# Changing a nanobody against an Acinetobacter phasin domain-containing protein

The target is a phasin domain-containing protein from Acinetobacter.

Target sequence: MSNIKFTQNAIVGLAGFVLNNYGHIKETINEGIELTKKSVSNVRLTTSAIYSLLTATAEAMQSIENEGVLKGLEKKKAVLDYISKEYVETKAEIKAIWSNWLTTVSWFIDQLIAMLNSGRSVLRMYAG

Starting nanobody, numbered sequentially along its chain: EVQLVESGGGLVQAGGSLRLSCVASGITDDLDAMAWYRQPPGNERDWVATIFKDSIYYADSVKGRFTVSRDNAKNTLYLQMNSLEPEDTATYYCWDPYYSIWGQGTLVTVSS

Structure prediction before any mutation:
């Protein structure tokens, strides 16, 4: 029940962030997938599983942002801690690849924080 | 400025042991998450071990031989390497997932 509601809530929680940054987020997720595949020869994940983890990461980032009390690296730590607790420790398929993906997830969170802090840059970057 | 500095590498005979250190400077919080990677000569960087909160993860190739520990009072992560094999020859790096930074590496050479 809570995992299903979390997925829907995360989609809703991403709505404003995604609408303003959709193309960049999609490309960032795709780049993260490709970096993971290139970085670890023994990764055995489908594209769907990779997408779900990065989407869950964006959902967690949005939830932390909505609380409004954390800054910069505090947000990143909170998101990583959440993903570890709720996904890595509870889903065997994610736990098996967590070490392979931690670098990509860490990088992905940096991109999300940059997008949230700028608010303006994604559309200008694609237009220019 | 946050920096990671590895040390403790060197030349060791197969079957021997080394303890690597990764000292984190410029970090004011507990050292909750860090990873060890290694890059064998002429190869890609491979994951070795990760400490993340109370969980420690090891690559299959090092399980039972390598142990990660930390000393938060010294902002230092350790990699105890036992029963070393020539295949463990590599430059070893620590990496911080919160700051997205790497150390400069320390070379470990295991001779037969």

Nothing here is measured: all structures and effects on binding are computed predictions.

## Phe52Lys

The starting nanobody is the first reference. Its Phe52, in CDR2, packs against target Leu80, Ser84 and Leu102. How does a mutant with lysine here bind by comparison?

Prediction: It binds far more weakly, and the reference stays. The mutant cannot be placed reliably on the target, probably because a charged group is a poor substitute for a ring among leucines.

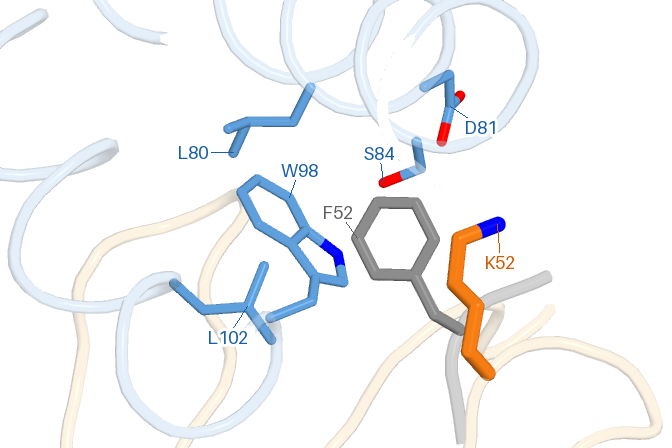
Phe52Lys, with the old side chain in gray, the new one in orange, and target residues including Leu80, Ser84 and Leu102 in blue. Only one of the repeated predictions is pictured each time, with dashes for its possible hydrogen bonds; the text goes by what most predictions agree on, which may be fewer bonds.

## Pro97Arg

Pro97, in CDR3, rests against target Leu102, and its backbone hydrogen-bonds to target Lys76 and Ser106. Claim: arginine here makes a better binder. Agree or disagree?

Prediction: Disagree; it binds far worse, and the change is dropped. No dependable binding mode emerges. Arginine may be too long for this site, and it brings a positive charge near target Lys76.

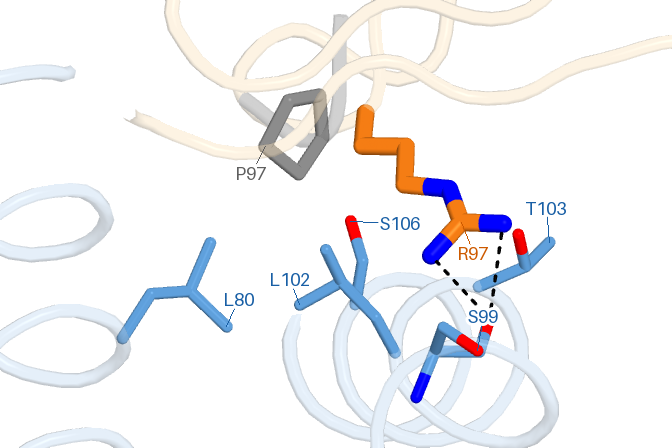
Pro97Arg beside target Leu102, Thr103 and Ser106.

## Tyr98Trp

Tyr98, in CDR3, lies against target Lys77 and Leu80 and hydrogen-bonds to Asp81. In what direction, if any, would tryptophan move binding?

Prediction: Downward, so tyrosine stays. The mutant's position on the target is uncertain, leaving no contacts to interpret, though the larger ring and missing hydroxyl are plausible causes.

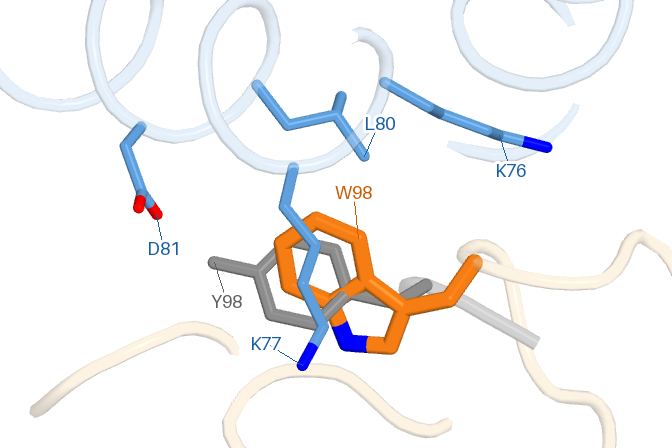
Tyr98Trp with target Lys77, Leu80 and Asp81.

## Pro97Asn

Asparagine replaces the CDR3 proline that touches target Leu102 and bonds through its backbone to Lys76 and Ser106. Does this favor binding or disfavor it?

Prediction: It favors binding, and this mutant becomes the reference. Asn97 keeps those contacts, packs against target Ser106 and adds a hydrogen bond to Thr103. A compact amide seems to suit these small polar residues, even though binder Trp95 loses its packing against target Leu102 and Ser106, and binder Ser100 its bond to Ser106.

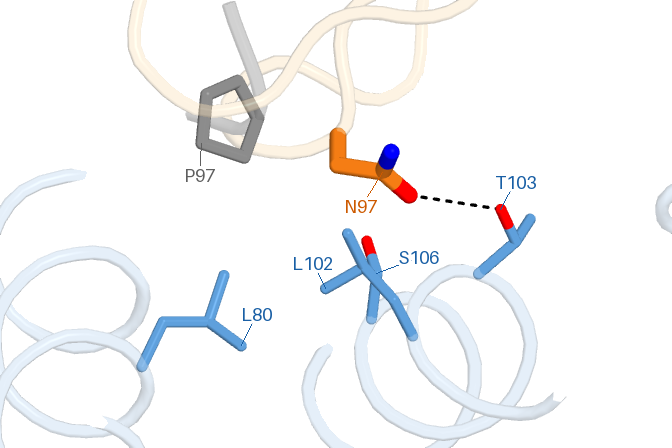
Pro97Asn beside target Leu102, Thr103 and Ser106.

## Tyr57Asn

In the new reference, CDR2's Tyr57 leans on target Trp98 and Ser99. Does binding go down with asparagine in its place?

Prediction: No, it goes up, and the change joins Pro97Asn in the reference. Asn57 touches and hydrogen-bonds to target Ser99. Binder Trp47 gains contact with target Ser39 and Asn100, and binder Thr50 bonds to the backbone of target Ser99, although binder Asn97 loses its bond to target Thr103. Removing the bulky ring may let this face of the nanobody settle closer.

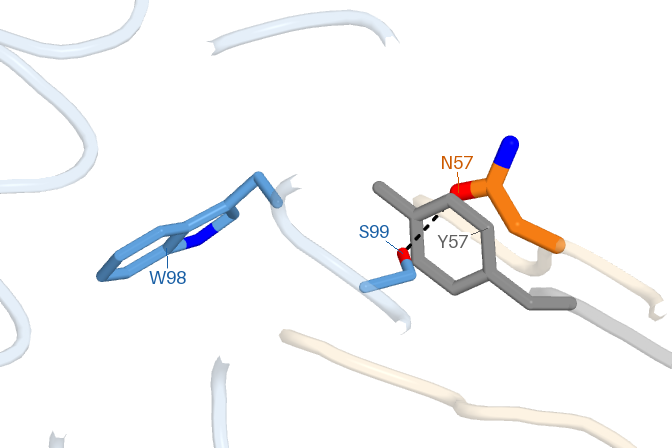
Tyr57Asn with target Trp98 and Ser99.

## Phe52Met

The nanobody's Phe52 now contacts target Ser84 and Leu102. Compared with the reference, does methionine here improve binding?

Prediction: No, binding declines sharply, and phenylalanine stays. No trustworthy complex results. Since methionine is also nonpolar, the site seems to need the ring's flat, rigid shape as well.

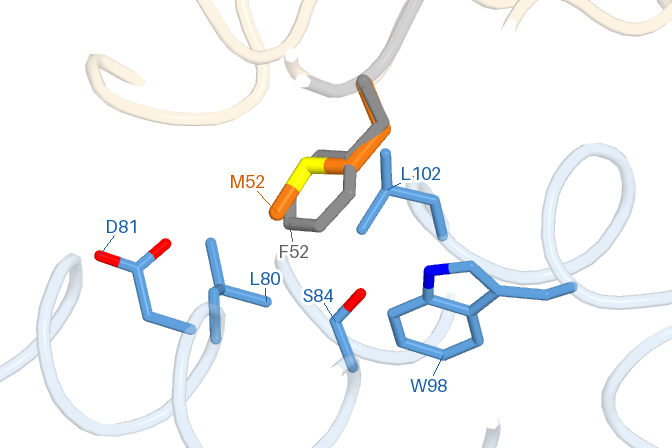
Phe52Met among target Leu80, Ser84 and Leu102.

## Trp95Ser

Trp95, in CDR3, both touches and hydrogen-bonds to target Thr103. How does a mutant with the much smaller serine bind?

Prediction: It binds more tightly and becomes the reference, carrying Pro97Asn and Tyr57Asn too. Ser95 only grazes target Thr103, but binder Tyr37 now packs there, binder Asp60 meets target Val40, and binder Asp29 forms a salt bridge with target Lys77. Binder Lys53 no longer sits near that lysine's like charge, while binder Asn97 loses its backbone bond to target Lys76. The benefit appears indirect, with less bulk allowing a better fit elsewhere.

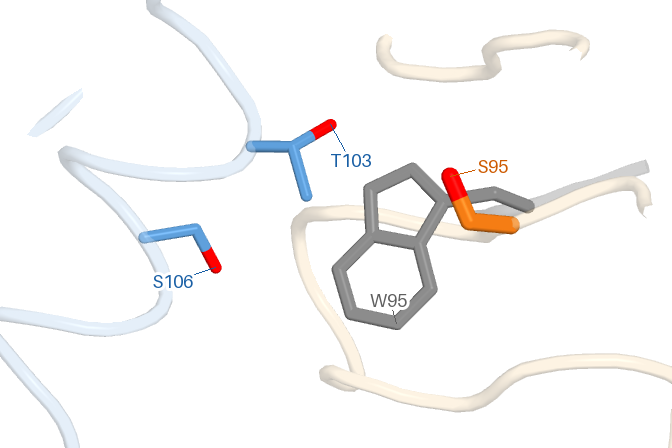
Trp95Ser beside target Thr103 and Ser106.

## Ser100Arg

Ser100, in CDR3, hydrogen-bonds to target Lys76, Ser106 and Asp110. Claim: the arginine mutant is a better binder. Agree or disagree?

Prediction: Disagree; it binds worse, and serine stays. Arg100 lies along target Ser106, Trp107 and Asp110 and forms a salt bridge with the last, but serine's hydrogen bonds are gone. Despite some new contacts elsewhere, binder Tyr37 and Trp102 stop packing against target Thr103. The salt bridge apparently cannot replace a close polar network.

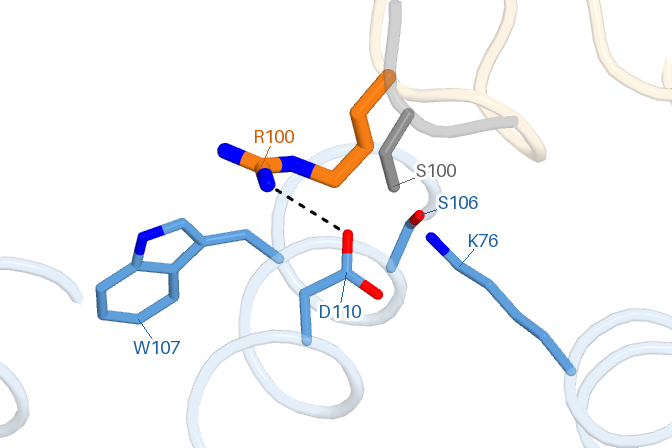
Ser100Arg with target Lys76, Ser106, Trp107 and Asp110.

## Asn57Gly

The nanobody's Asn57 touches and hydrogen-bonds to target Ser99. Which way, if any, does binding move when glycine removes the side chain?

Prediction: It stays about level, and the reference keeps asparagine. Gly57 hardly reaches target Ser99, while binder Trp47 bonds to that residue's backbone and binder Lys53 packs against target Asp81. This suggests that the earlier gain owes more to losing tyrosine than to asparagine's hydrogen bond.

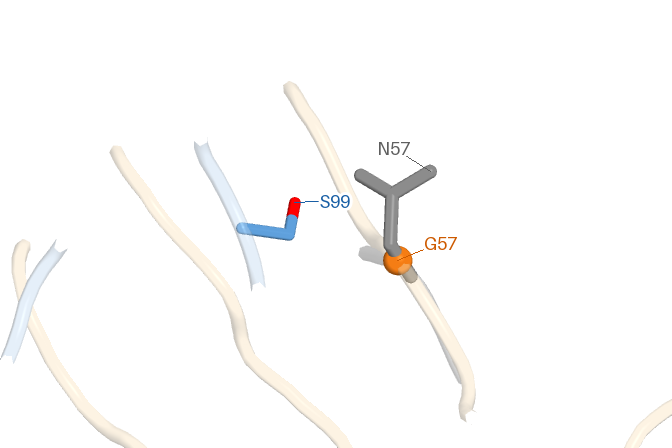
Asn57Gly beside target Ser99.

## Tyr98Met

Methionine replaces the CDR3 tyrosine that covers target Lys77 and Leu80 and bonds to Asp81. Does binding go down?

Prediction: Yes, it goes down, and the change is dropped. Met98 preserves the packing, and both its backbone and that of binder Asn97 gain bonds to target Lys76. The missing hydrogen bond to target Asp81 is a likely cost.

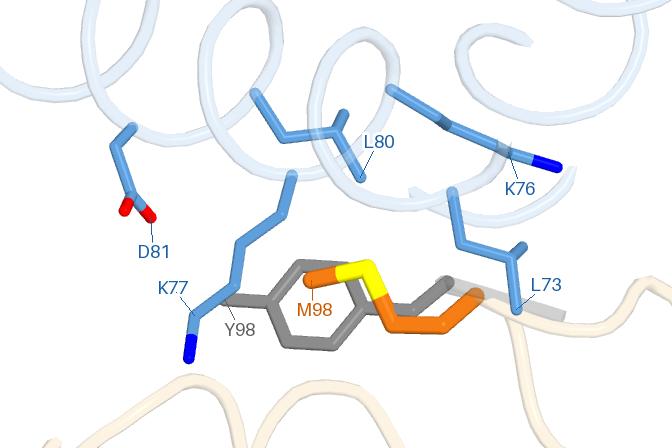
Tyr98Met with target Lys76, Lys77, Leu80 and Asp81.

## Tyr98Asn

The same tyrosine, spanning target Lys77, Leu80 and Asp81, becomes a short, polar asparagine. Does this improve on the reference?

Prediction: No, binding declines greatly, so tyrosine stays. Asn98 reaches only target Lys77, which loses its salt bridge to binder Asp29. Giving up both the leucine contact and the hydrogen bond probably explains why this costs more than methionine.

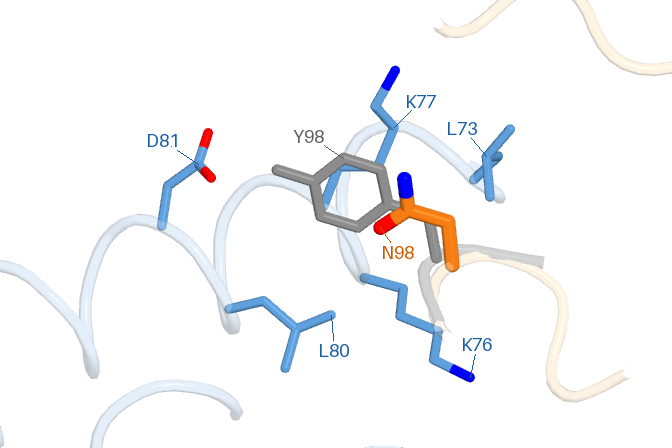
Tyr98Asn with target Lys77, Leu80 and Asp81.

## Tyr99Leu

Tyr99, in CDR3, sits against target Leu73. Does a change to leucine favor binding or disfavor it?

**Exercise requirements:**
Transcribe only the lines from the beginning of the entries to the line with "Structure prediction before", inclusive, exactly as written.

**Answer for this exercise:**
# Changing a nanobody against an Acinetobacter phasin domain-containing protein

The target is a phasin domain-containing protein from Acinetobacter.

Target sequence: MSNIKFTQNAIVGLAGFVLNNYGHIKETINEGIELTKKSVSNVRLTTSAIYSLLTATAEAMQSIENEGVLKGLEKKKAVLDYISKEYVETKAEIKAIWSNWLTTVSWFIDQLIAMLNSGRSVLRMYAG

Starting nanobody, numbered sequentially along its chain: EVQLVESGGGLVQAGGSLRLSCVASGITDDLDAMAWYRQPPGNERDWVATIFKDSIYYADSVKGRFTVSRDNAKNTLYLQMNSLEPEDTATYYCWDPYYSIWGQGTLVTVSS

Structure prediction before any mutation:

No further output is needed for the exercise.